Find every line in the records below that contains the word "paired", and copy each such line.

*** Opening of Materials provided ***

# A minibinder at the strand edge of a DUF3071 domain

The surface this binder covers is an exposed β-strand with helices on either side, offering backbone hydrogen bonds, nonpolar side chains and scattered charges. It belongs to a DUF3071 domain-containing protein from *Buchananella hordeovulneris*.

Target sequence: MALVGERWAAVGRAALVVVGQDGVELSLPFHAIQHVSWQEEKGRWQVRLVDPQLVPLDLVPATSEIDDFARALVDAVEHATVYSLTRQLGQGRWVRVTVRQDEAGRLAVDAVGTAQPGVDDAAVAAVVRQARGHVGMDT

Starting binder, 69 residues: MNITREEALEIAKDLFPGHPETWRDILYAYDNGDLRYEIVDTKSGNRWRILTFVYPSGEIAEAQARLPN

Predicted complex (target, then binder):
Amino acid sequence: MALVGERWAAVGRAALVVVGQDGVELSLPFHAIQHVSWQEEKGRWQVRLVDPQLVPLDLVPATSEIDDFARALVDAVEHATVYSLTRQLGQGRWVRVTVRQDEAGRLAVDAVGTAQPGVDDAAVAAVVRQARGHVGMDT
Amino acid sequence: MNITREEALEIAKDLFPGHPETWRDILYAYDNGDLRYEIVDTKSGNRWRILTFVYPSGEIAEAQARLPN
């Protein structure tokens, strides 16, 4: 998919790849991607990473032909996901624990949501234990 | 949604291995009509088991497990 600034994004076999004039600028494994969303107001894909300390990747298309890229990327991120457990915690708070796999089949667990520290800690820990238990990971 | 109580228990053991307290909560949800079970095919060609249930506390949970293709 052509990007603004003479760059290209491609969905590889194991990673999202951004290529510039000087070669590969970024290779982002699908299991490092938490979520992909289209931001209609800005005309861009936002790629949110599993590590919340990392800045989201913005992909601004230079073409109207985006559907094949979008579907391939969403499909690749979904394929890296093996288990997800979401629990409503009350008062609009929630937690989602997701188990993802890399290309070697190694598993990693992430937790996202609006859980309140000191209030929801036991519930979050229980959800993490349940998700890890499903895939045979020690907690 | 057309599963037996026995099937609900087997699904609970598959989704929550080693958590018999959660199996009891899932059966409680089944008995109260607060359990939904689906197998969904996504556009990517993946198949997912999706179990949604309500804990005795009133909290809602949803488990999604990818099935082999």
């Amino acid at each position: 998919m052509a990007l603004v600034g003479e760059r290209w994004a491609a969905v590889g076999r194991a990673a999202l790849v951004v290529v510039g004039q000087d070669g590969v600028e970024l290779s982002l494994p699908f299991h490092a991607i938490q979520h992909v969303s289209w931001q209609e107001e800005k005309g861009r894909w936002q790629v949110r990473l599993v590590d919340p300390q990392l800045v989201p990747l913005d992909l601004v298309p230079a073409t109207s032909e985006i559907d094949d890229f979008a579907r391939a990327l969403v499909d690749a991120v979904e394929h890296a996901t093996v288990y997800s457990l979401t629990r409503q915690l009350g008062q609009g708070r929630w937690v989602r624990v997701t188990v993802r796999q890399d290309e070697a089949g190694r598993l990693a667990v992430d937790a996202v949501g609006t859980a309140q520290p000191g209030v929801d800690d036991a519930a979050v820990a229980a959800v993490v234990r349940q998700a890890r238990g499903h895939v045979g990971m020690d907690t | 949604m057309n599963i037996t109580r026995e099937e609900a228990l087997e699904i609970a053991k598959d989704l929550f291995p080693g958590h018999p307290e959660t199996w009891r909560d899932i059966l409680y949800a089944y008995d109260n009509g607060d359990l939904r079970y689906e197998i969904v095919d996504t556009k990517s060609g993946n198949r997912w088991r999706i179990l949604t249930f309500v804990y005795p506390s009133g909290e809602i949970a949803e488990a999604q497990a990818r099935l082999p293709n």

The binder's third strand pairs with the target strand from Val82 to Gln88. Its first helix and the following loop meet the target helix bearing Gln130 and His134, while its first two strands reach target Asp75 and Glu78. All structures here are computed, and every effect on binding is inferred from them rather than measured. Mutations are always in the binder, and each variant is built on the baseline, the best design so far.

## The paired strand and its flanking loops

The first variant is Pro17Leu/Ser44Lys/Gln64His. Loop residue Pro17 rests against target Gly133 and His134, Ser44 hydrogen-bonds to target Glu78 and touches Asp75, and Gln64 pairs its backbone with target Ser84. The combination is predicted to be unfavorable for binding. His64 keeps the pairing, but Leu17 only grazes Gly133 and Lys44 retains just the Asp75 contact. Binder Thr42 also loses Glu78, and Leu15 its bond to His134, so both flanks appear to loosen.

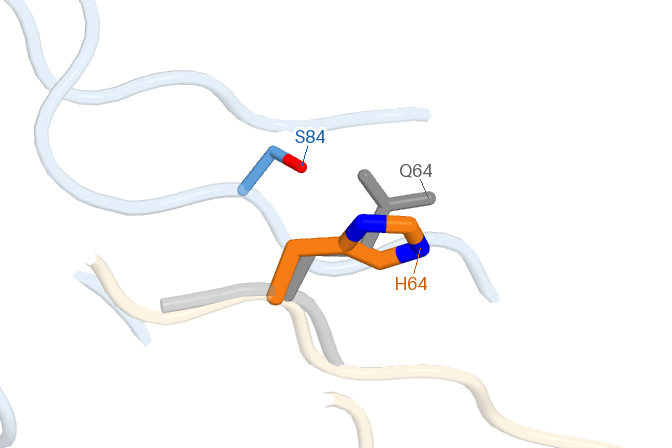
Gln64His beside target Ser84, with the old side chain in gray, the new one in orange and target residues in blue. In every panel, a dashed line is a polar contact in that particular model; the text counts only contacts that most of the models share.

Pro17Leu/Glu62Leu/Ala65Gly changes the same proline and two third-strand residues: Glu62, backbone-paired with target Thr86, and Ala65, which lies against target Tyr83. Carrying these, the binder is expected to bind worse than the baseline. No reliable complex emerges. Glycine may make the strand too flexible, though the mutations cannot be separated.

*** Close of Materials provided ***

Output for this task —
## The paired strand and its flanking loops
Pro17Leu/Glu62Leu/Ala65Gly changes the same proline and two third-strand residues: Glu62, backbone-paired with target Thr86, and Ala65, which lies against target Tyr83. Carrying these, the binder is expected to bind worse than the baseline. No reliable complex emerges. Glycine may make the strand too flexible, though the mutations cannot be separated.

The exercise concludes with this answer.